May I add to this? There are plenty of women in decidedly Dominant roles, like my Wife, who occasionally wants to be dominated. Taken sexually. Punished even. When we do it and she orders me into the dominant role, and although if anyone were to witness it, they’d have no doubt that she is being submissive, there is never any doubt about who remains the leader in our relationship. She can pull the plug at any moment when we switch roles for any reason that she doesn’t ever have to explain.
Switching is impressive.
Great article. I’ve been letting go trying to control aspects of my marriage and doing all I can to make sure my wife has her way. It’s been an amazing change, and I’ve seen her becoming more confident, direct, and assertive, which in turn makes me more attracted to her. Both of us struggling for control just didn’t work. I’m much happier letting her control things and serving her, and I’ve noticed her increased attraction to me as a result of giving her this.
Excited to see where all this goes in due time.
While I agree with much of this, I would point out that FLR and Femdom relationships though not exactly interchangeable, are a great deal alike. In both the Female is the dominant partner. I would also suggest, that though this does not make men weak” in the physical sense, they are weak in other ways. Few realize that 90% of these men didn’t start out life this way – – they were made this way through systematic servitude to dominant Mothers, Aunts, female counselors, teachers, and workplace supervisors (as I was) expecting these same men suddenly shift gears to being the dominant partner when married to a lady is unrealistic. As was pointed out here in the past, FLR and Femdom can have different levels, from mild to intense, but let us not deceive ourselves, FLR and Femdom are not generally going to enrich a loving relationship, they are simply going create a relationship where the woman dominates, and the male submits – regardless of whether its loving or not.
Insightful article. I’ve been in an FLR as a feminised, chaste submissive man for some years now, and agree with the distinction between FLR and Femdom.
I have rules to follow and chores and challenges to complete, and while in the “bedroom” we do have a Femdom element with impact play, bondage, pegging etc, that’s the only area where I’m utterly submissive and completely passive.

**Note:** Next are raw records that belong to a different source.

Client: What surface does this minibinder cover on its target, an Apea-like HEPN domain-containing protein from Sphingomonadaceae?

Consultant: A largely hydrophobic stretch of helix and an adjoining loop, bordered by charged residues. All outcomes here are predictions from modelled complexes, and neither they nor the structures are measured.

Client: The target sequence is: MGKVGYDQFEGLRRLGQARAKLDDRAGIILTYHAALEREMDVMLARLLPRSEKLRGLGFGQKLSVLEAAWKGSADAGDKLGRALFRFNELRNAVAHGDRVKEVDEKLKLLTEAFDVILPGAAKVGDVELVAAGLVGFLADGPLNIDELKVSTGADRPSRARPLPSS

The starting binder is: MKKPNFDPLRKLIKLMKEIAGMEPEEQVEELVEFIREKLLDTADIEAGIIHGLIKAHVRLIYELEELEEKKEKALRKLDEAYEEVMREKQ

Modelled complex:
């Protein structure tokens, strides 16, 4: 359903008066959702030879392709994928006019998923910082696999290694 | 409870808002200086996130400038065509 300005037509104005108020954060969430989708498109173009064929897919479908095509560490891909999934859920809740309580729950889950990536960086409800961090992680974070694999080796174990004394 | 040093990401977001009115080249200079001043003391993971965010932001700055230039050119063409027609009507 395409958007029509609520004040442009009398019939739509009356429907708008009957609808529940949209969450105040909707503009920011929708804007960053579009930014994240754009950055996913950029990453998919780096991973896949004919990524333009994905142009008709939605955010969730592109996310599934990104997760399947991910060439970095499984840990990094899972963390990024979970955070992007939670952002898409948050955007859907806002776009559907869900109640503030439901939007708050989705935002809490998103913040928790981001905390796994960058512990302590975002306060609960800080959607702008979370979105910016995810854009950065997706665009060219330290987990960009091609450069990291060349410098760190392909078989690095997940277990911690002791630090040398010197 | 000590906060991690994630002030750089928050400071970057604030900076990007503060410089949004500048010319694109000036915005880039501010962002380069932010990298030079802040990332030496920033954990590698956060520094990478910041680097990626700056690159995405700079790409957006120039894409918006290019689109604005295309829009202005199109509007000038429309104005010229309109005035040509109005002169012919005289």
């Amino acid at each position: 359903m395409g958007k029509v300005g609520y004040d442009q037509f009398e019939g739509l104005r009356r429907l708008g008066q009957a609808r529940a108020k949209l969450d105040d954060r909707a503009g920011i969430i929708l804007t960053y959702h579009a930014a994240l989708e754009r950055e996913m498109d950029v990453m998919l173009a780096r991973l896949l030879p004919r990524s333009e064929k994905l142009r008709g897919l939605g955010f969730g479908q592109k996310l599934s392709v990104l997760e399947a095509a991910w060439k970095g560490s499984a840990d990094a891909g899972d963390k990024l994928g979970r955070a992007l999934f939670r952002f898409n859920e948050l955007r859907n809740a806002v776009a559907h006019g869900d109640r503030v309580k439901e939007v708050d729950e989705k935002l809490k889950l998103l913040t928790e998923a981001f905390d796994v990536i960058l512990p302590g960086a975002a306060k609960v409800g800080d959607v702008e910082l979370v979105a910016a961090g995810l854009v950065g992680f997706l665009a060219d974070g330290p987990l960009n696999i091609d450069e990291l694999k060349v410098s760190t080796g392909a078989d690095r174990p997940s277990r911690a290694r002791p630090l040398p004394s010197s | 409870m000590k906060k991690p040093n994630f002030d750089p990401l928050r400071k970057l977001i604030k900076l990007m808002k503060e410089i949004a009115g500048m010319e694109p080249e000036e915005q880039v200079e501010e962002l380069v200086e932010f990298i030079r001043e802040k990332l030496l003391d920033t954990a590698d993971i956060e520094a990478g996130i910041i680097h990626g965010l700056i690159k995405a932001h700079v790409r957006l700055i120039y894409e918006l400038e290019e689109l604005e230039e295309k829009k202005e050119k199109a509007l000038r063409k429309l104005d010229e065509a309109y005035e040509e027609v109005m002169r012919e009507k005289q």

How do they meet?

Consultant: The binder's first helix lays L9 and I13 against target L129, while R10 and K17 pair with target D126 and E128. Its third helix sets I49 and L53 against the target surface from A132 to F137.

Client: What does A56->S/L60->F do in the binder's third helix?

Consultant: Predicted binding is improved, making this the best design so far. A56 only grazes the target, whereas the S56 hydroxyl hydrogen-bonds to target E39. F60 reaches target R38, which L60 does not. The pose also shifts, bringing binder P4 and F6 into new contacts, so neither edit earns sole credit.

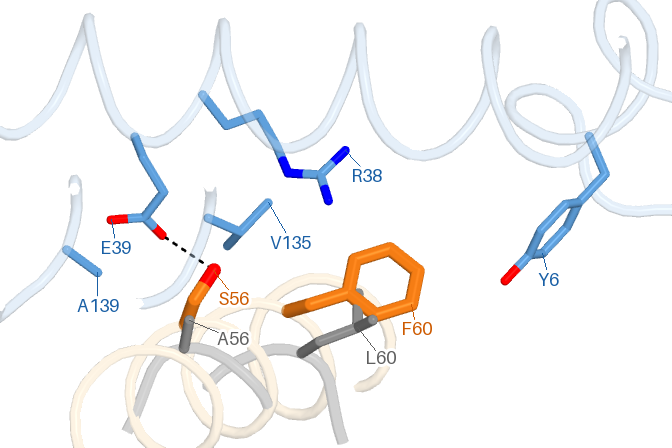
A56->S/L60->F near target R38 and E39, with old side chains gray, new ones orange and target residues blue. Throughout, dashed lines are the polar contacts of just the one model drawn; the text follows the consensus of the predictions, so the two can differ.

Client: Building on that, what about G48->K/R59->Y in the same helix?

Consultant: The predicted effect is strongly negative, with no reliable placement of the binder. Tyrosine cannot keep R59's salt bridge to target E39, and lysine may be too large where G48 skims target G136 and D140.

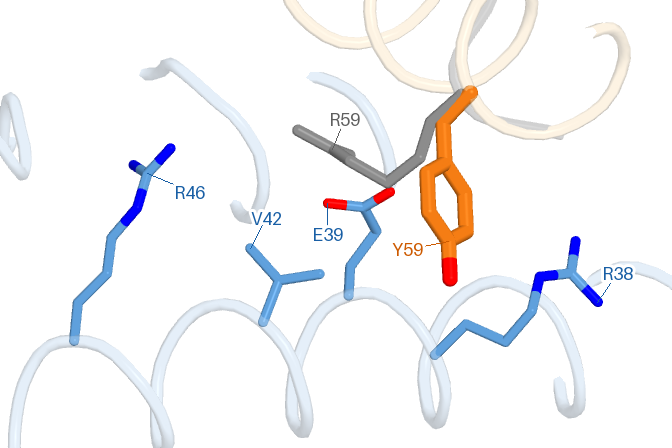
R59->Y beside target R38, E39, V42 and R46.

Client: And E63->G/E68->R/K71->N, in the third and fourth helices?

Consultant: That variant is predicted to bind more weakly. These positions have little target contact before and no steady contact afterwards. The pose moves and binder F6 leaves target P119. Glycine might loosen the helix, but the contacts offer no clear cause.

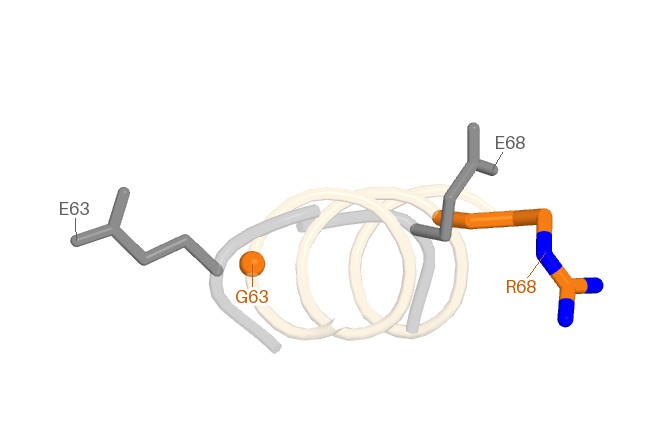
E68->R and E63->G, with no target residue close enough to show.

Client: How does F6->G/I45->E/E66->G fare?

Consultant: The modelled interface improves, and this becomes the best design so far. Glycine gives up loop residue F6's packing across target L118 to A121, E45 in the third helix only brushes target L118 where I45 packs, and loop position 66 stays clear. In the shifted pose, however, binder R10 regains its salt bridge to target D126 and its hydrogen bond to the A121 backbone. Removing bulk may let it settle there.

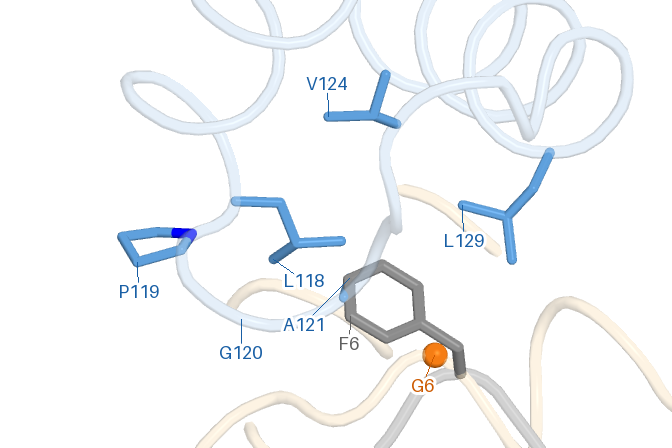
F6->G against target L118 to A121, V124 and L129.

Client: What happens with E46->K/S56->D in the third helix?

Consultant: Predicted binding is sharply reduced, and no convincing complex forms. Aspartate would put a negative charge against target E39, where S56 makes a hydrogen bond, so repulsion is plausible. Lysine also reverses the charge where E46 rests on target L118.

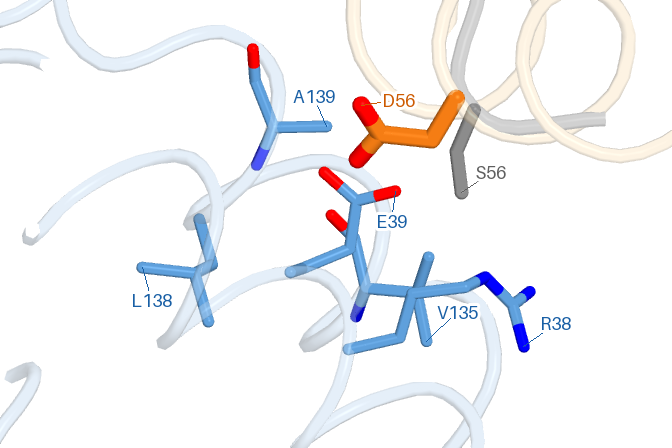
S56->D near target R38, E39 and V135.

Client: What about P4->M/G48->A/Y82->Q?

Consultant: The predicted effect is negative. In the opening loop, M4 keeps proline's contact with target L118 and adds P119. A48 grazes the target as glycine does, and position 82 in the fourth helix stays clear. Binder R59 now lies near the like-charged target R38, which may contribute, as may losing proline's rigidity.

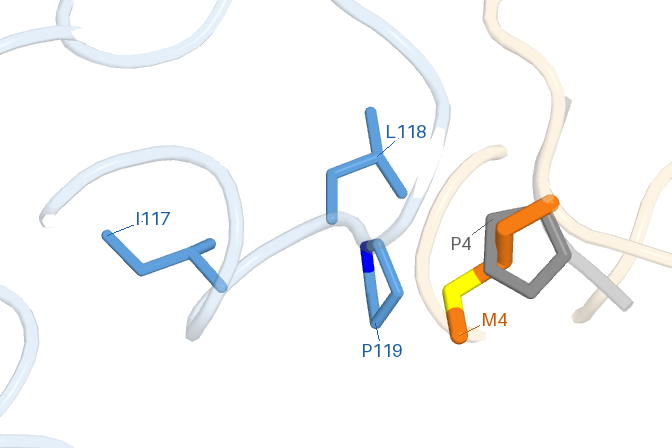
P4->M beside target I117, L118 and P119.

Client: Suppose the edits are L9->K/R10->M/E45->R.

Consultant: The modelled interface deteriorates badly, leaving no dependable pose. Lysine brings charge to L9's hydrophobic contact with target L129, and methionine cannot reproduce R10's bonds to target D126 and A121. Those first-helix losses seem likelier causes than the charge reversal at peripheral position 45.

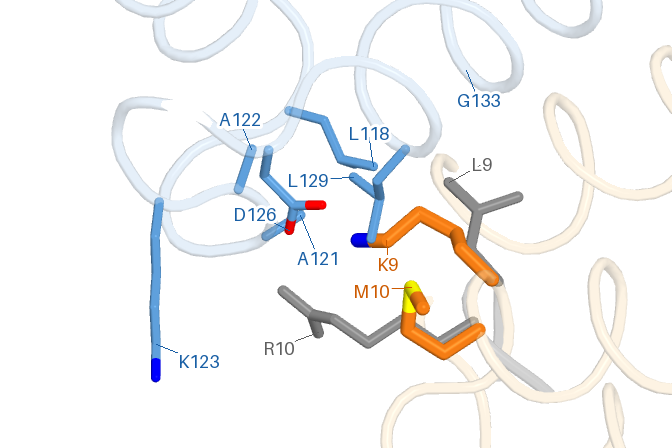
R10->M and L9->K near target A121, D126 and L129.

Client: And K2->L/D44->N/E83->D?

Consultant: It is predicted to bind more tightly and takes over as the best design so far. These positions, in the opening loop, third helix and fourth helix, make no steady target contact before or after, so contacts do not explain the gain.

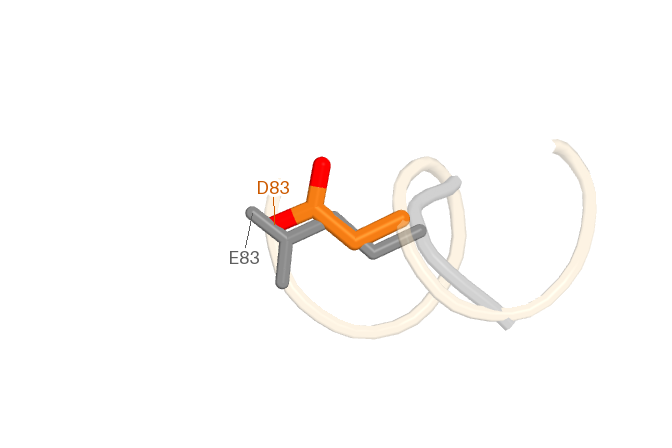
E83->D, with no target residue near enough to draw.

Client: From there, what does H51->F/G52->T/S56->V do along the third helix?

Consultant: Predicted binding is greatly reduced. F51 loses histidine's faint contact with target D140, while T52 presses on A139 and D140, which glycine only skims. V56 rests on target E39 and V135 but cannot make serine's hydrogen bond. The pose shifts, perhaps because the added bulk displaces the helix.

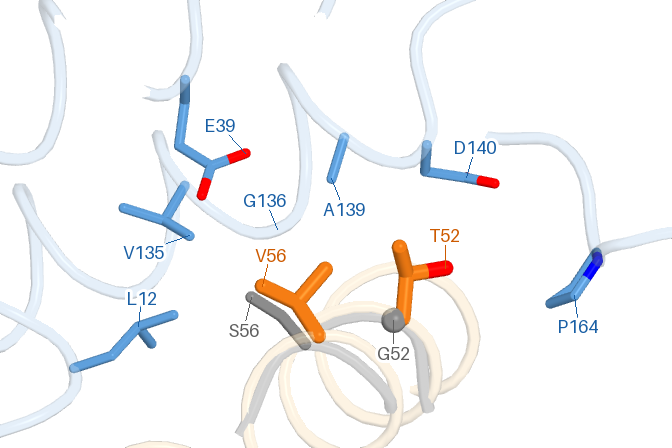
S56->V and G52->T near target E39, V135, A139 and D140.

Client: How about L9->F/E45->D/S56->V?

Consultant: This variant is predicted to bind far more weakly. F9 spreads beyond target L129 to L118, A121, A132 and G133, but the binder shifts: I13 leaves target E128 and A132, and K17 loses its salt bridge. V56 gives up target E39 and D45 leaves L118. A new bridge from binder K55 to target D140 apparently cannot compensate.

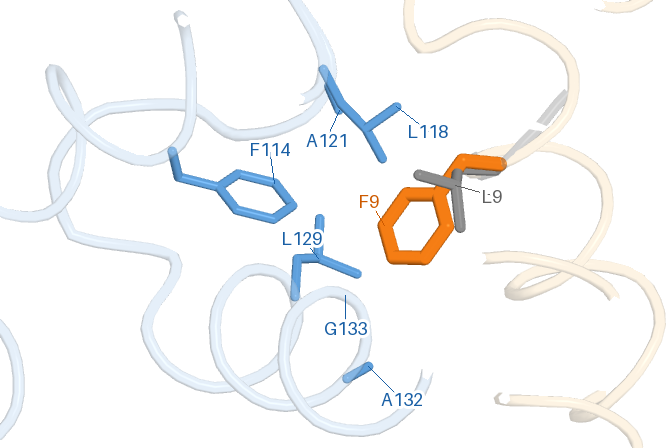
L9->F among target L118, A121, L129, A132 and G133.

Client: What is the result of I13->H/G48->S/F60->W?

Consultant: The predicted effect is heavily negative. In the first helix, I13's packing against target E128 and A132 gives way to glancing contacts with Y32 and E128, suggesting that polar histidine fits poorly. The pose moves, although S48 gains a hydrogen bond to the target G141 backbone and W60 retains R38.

In daily life, even when I’m ironing naked with a plug buzzing inside me, my opinions are sought and considered, and I still have responsibility for aspects of our lives, for instance finance, that she doesn’t have the inclination to control. I don’t spend the evenings being a footstool or such (though I am kept naked in the house except perhaps for hosiery), and I get to watch some TV I like, especially sci-fi.